Once an EAD exists, a manufacturer can apply to a national Technical Assessment Body (TAB) and ask it, on the basis of the EAD, to produce a European Technical Assessment (ETA) in respect of their products. This becomes the basis of a formal Declaration of Performance (DoP) which then allows the manufacturer to CE-mark their product. This in turn allows the manufacturer to sell the product throughout the EU (EEA).

Interestingly, the very product said to have been used to clad Grenfell Tower has been given an ETA in the form of an Agrément Certificate issued by the British Board of Agrément (BBA) (pictured). This is the relevant TAB for certifying that the product is "fit for purpose" and conforms with UK Building Regulations.

This completely contradicts Chancellor Philip Hammond's assertion that the cladding used on Grenfell Tower, which has been widely blamed for spreading the blaze, is banned in the UK on (areas of) buildings above 18 metres. It is also at odds with the claim by the Department for Communities and Local Government, which has said that, if this cladding was used, "it would not comply with current building regulations".

The Agrément Certificate attests that, in relation to the Building Regulations for reaction to fire, the panels may be regarded as having a Class 0 surface – which is the standard set in Building Regulations Approved Document B1 (see page 95).

Now, going back to the purpose of this Certificate as the basis of the product CE Marking, this means that the product can be marketed anywhere in the EU/EEA for the use intended – as external cladding.

In the absence of a harmonised standard, Regulation (EC) No 764/2008 on the mutual recognition of standards applies. In the wake of the Cassis de Dijon judgement, this Regulation stops any national authority from prohibiting the sale on its territory of goods which are lawfully marketed in another Member State, "even where those products were manufactured in accordance with technical rules different from those to which domestic products are subject".

On this basis, not only is the cladding not "banned" in the UK (quite the reverse), it is difficult to see how its sale could be legally banned in Germany or any other EU Member State.

As to whether the product could be banned by the UK government, the answer is qualified. The Government could only apply the procedure set out in Article 58 of the CPR, implementing only those measures which the Commission considered justified.

Looking at all this in the round, in what is my second blogpost on this subject, it would be perverse to assert that there was not an EU dimension to the Grenfell disaster. But the extent to which the EU could be considered to have had a part in the disaster is a matter of judgement, and one can only speculate as to whether things would have been different had we been our own masters.
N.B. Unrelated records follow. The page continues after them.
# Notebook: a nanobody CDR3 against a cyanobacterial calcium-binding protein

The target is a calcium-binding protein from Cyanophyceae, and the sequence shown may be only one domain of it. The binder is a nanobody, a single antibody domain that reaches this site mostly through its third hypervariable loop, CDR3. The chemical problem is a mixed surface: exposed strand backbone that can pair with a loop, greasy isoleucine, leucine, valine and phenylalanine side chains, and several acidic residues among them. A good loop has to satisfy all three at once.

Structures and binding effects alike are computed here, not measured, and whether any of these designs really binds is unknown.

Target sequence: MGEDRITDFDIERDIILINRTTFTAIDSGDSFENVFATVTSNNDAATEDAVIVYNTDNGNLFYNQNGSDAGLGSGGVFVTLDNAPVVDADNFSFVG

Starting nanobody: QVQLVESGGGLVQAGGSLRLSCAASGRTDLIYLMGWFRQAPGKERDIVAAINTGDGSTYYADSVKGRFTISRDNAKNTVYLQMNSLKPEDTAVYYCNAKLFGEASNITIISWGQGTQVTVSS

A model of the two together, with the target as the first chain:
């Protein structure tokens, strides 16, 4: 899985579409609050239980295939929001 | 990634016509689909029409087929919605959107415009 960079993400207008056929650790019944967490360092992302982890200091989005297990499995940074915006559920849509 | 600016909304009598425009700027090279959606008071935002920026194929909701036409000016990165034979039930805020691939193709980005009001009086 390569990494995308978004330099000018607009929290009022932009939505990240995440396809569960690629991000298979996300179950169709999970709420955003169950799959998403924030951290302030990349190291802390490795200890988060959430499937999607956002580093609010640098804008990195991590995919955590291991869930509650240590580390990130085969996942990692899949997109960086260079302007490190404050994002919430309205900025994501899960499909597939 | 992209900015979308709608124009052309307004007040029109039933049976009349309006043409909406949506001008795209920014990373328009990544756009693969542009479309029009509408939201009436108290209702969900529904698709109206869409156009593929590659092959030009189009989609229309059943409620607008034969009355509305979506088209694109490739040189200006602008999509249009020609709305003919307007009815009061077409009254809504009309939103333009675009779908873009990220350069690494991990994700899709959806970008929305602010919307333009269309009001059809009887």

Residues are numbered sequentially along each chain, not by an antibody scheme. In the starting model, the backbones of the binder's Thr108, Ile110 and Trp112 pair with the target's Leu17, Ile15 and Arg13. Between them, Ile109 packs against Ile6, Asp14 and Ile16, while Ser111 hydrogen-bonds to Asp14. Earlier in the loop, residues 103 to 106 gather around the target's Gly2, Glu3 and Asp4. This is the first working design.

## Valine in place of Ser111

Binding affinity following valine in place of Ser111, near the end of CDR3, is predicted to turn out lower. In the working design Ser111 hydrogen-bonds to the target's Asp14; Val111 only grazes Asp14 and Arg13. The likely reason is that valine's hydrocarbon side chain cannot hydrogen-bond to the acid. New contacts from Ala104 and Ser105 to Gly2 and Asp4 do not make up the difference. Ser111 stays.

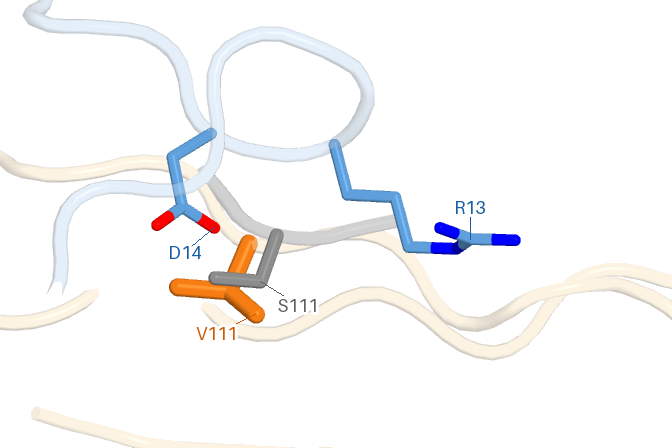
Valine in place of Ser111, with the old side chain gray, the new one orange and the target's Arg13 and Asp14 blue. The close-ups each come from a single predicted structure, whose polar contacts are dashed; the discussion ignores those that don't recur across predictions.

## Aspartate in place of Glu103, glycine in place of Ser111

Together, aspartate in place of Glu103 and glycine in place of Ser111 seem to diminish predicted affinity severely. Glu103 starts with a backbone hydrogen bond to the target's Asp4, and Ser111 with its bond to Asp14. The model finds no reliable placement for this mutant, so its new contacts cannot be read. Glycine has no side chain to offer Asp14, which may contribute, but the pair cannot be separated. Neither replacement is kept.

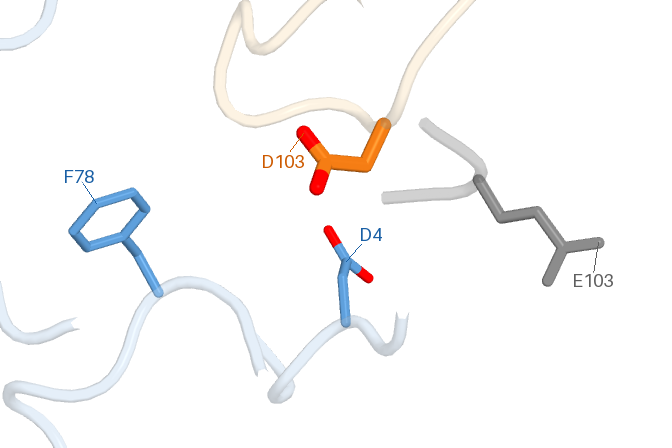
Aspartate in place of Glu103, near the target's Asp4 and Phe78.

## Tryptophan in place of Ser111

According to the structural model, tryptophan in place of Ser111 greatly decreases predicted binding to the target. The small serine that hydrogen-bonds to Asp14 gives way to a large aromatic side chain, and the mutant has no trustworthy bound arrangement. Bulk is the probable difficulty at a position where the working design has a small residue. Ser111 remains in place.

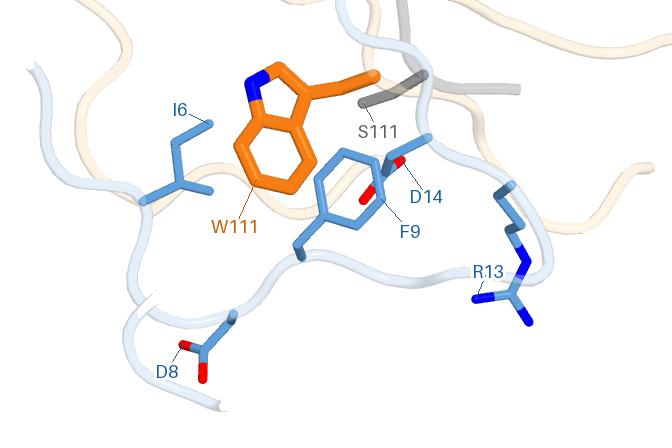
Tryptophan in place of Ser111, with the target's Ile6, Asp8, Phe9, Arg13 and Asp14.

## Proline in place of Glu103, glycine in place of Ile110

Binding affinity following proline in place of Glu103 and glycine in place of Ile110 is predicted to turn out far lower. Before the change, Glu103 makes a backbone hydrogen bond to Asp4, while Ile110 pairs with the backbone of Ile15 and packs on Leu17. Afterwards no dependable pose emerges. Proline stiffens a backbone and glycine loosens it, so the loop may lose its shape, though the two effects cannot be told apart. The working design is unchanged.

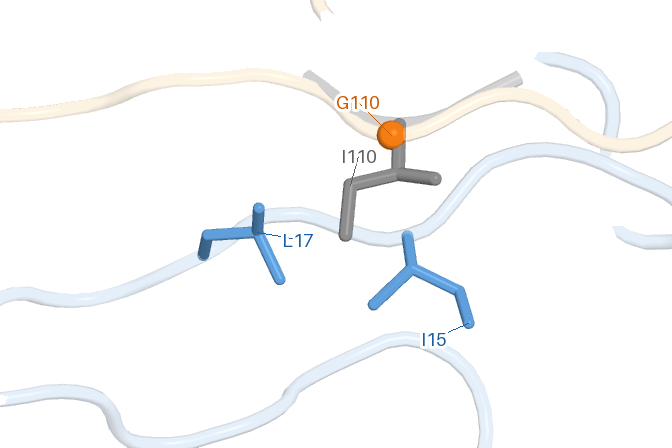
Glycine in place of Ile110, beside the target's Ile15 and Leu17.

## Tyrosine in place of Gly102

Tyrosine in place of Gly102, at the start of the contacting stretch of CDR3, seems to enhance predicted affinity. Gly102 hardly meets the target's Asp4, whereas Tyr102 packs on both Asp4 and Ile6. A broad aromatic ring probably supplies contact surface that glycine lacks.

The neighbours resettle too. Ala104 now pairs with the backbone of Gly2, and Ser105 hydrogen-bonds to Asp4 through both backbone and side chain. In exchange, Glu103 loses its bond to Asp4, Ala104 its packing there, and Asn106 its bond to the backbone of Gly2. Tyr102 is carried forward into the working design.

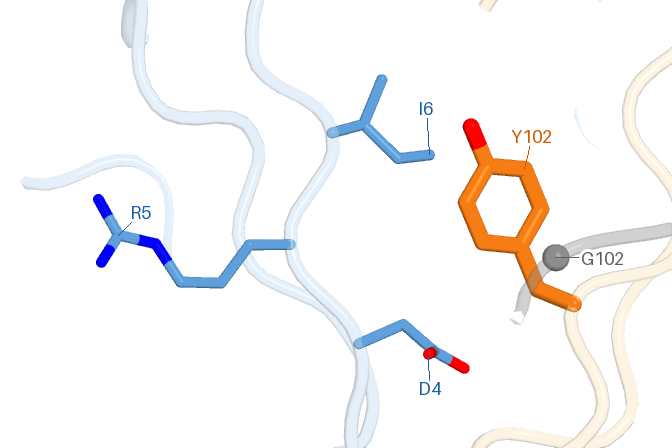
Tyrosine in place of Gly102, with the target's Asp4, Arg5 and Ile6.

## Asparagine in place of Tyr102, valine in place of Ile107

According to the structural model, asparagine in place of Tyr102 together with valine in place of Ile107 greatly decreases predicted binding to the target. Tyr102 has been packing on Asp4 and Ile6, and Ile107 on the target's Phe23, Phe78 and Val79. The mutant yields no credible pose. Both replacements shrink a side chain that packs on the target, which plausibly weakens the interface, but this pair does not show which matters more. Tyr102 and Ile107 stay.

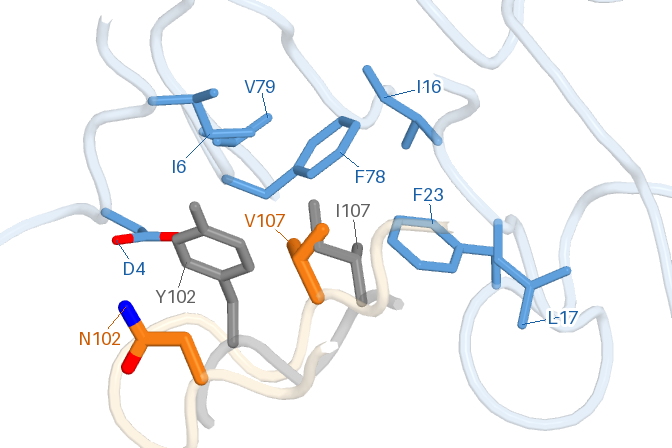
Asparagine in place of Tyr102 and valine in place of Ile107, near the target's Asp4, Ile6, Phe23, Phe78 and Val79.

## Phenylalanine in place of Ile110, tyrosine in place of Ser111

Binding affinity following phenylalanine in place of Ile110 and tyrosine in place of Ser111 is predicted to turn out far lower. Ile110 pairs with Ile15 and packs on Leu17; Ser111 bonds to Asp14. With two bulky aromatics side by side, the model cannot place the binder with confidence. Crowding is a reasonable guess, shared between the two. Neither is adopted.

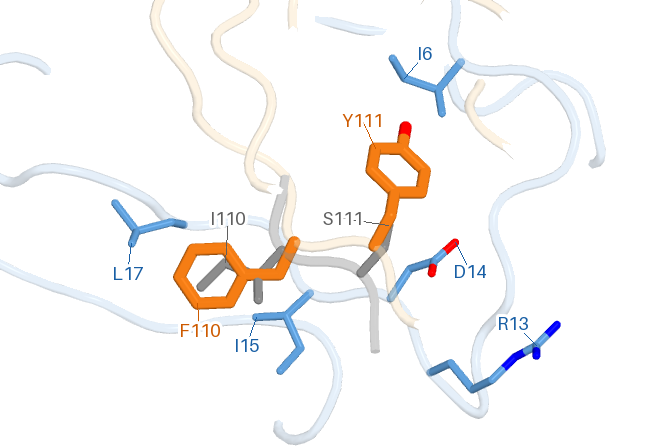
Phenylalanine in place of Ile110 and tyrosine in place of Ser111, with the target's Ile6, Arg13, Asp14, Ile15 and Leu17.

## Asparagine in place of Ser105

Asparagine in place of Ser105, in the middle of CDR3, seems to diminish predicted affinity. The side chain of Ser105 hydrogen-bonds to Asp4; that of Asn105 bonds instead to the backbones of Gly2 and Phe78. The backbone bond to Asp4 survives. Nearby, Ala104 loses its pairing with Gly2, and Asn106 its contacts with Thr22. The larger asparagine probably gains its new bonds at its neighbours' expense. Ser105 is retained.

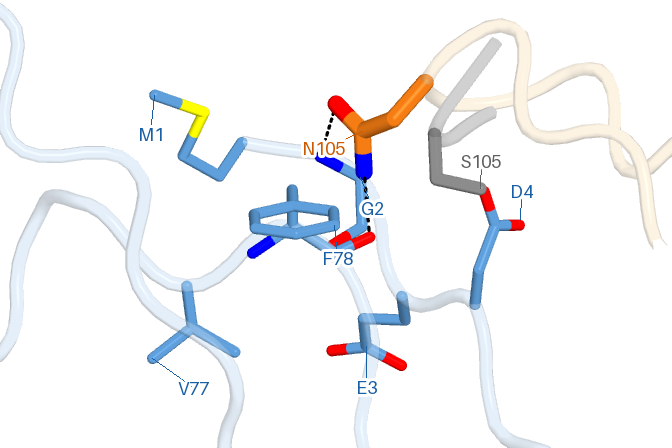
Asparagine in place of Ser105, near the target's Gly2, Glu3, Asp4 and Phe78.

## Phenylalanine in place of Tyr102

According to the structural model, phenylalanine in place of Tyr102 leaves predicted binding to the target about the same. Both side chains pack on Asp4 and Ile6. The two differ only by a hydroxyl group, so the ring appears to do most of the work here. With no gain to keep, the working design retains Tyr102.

In the interests of completeness, one must say that all these provisions apply to the EEA, so that if the UK adopted the Efta/EEA route for Brexit, we would see no immediate relief from them. On the other hand, without these provisions in force, it would be difficult for the UK to market construction products on the European market (notwithstanding that Reynobond is made in France).

To that extent, not only does the Grenfell Tower disaster have an EU dimension, Brexit has a Grenfell dimension. When we consider how to prevent any repeat of such a disaster, we are going to have to consider very hard the nature of the regulation we carry over, and how we then modify it to restore any necessary functionality that we might have lost.